Emotional hardcore offers up catharsis in a variety of forms. Some bands express feelings and atmosphere through rough, throat-tearing screams and blast beats, while others stick with melodic guitars and earnest, to-the-point lyrics. For Your Health, a promising new quartet from Columbus, OH, bursts out of the woodwork with guns blazing on both of those fronts. The short-and-sweet (well, depends on your definition of ‘sweet’) Nosebleeds 7″ is their first studio release, and sees the band cutting their teeth across the gamut of screamo music. The seven tracks, the longest of which barely reaches two and a half minutes, garner their powerful, almost overwhelming emotional weight from moments of both twinkly beauty and eviscerating stretches of violent, percussive freakouts. The quite straightforwardly-titled “FUCK ICE” emerges from a well-placed sample into an accelerating cacophony that drips with delirious anger, and is the peak of the furious whirlwind that’s conjured by the first five tracks, before the wistful singalong of “Second Aid Kit” and patient repetition of “Exit Flesh” bring it all to a satisfying conclusion. Every time I finish this thing I find myself bewildered by how little time has actually passed since I put it on, because in just eleven minutes these guys put you through a gauntlet that feels a whole hell of a lot longer (in a good way, of course).
Physical copies of Nosebleeds on 7″ vinyl and cassettes will be available here in March.
With Rituals for Magnetic Tape Vol. 1, Oakland-based sound artist Fletcher Pratt evokes the spectral compositions of early tape music pioneers such as Xenakis and Ferrari, with a distinctly modern element of improvisational fluidity. “Ritual 1,” the sole track on the tape, adopts an approach faithful to the original principle of musique concrète—that is, everyday sounds and noises are transformed into something new and unrecognizable.

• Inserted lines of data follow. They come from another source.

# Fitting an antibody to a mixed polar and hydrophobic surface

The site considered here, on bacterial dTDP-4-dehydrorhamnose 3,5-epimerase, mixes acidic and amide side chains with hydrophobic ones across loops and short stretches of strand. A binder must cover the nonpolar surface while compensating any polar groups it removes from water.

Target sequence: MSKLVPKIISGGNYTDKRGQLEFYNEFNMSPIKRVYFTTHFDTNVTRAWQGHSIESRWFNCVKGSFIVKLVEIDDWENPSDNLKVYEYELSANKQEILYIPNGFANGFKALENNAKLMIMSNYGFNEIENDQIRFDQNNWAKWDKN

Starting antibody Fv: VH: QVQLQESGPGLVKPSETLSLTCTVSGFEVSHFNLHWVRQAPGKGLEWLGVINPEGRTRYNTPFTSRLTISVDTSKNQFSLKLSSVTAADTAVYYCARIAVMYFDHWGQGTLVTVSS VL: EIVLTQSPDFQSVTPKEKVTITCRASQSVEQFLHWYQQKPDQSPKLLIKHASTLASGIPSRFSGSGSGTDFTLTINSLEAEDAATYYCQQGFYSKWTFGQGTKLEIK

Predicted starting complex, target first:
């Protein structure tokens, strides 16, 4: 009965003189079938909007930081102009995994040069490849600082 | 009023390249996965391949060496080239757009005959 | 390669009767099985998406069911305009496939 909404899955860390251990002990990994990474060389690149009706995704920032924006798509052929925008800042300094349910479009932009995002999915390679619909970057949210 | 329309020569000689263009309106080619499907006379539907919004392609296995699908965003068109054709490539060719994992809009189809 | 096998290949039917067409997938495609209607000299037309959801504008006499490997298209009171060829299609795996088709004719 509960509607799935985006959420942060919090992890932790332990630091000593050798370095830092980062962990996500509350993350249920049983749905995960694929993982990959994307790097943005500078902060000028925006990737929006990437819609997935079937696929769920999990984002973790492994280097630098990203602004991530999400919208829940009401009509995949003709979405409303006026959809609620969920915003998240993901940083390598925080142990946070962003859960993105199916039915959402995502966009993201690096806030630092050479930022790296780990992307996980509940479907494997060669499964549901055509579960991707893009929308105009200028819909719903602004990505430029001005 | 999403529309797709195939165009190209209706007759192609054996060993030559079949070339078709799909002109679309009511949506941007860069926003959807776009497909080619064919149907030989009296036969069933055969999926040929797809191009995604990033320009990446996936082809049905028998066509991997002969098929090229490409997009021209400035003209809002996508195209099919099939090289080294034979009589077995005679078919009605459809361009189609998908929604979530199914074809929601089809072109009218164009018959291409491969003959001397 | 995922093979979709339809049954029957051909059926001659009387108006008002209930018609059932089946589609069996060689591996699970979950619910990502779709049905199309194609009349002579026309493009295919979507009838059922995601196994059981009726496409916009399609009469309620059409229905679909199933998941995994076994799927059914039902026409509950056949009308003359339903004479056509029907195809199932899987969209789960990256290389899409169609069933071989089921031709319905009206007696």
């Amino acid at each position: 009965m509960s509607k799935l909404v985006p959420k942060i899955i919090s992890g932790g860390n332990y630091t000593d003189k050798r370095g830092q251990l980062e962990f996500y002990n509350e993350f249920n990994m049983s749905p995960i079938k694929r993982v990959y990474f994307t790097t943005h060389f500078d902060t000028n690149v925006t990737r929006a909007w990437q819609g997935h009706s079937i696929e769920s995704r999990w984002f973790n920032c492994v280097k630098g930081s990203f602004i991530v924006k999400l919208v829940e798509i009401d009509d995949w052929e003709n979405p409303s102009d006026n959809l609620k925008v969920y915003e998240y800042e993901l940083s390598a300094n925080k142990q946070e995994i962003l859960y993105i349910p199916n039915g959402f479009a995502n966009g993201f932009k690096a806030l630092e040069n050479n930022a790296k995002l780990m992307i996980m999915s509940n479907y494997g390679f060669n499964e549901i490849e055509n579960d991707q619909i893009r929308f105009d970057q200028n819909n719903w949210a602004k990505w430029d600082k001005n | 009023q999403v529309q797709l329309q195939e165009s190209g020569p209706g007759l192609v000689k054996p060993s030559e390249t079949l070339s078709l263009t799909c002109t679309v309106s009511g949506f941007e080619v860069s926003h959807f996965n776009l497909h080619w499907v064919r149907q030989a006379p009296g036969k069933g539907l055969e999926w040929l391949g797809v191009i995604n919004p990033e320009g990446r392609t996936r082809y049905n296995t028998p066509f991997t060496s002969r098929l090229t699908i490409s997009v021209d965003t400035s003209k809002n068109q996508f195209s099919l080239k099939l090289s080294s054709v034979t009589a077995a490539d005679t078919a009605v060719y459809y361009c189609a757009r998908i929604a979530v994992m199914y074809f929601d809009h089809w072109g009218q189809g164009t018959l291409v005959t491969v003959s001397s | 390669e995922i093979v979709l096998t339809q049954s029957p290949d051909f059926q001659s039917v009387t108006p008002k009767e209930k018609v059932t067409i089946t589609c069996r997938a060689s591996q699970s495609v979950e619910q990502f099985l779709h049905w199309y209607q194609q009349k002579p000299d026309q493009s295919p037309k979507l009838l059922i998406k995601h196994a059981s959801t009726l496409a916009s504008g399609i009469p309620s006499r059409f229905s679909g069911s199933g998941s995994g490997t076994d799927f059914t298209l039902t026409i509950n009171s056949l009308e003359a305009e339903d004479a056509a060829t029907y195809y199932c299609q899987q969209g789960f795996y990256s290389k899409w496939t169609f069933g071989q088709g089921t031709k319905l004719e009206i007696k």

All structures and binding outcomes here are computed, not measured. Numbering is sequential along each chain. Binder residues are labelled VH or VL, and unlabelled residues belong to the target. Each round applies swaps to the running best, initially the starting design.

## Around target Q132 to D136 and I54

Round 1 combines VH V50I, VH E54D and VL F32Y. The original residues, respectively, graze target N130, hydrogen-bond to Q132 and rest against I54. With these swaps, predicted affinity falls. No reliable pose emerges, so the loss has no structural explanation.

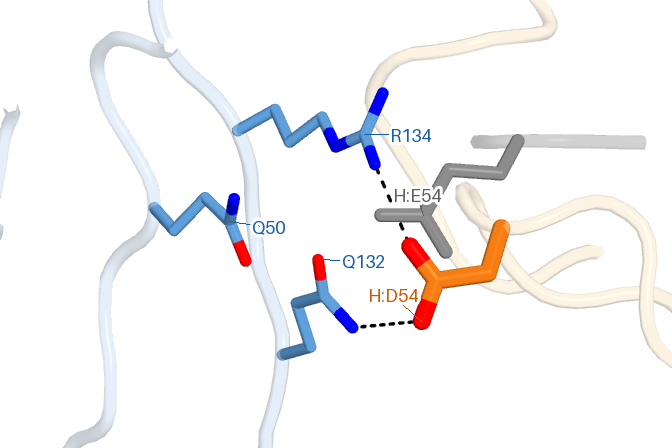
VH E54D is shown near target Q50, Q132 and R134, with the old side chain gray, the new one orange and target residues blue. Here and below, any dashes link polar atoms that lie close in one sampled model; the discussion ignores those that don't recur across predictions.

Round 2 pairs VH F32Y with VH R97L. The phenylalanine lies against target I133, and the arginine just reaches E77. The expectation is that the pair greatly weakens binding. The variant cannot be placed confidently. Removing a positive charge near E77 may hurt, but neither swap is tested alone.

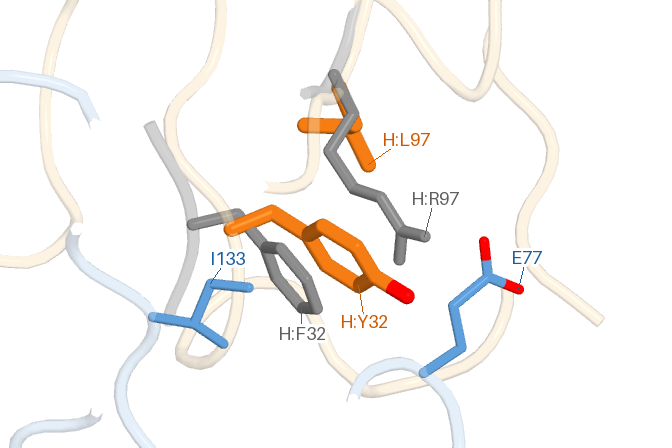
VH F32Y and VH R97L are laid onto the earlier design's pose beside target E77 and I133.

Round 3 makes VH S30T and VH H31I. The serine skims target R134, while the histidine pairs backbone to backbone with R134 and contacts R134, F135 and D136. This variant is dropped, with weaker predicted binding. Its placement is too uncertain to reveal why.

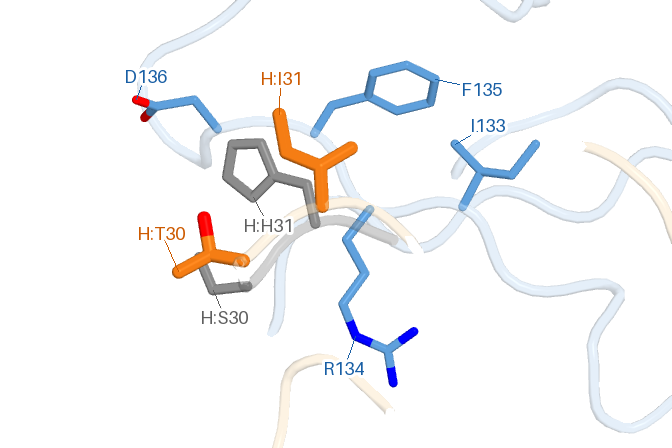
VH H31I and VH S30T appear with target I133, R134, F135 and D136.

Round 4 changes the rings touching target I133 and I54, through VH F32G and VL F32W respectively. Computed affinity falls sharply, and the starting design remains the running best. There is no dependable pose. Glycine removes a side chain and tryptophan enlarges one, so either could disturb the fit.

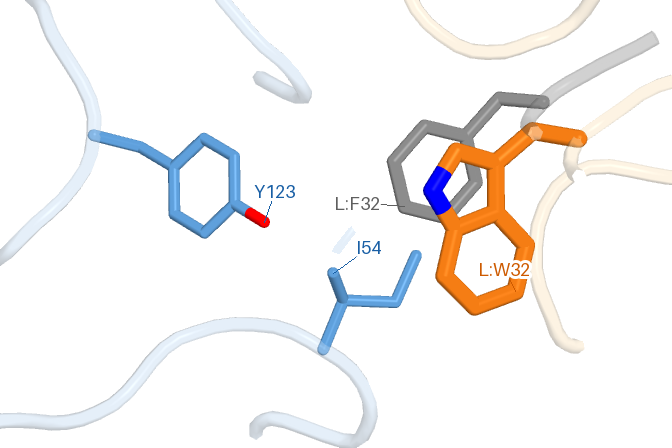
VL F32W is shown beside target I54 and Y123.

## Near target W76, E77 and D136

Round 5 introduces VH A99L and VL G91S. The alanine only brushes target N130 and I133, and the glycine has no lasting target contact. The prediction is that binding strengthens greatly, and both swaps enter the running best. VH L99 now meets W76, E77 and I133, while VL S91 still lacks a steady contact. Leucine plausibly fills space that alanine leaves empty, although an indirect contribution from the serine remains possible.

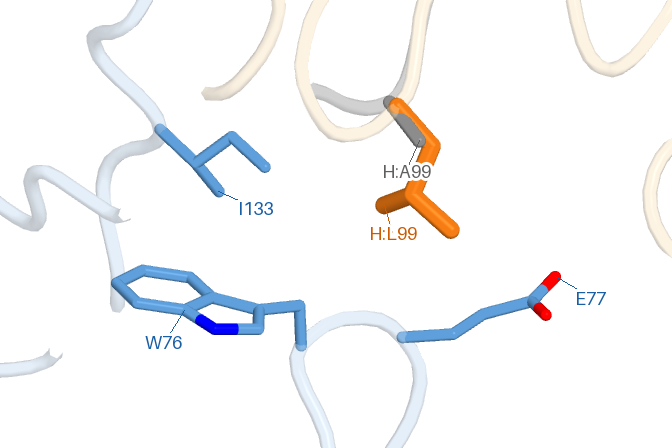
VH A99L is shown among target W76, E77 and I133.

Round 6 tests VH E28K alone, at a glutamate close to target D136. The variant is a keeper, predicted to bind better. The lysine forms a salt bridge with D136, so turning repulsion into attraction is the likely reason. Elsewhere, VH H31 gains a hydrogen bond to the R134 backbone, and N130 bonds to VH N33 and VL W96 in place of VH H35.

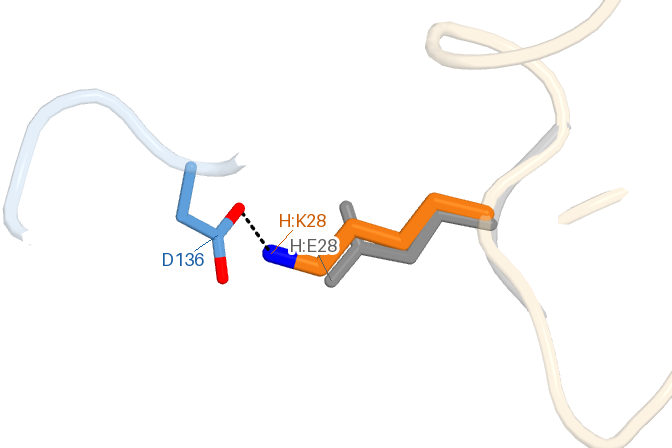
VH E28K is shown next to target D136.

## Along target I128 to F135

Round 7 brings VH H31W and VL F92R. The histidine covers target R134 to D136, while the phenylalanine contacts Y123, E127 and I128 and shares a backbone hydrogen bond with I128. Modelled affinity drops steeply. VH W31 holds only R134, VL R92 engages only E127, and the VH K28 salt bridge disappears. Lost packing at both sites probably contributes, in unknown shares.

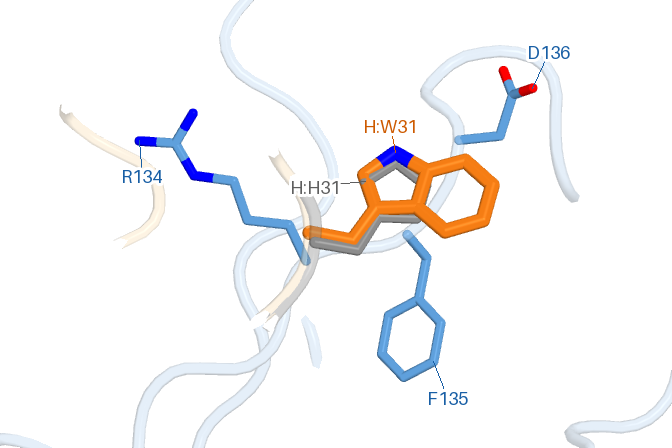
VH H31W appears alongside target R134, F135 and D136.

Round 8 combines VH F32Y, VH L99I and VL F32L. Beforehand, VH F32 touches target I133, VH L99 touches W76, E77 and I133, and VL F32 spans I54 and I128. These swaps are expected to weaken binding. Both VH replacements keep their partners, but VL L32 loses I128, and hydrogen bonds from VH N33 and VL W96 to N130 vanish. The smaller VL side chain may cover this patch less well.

Pratt’s skillful spindle work largely obscures his (probably) wide range of sound sources, molding and melding raw recordings to produce ghostly drones, synthetic pulses, and virtuosic blasts of frenetic blips. There isn’t a single part of “Ritual 1” that sounds anything close to organic, but it is far from feeling detached or sterile. Pratt manipulates his auditory arsenal like an urgent sculptor, raising abstract yet physical constructions from suspenseful silence. It really does sound like a ritual of some sort (though not one that I’ve ever seen); most of the elements are quite percussive, and the way each is sequenced or combined with the others is where the piece draws its mysterious energy. Rituals for Magnetic Tape Vol. 1 is both a breath of fresh air and a reminder of everything great about the early stages of these widely used techniques. I really hope that this tape being subtitled “volume 1” is an indicator that there will be many more installments.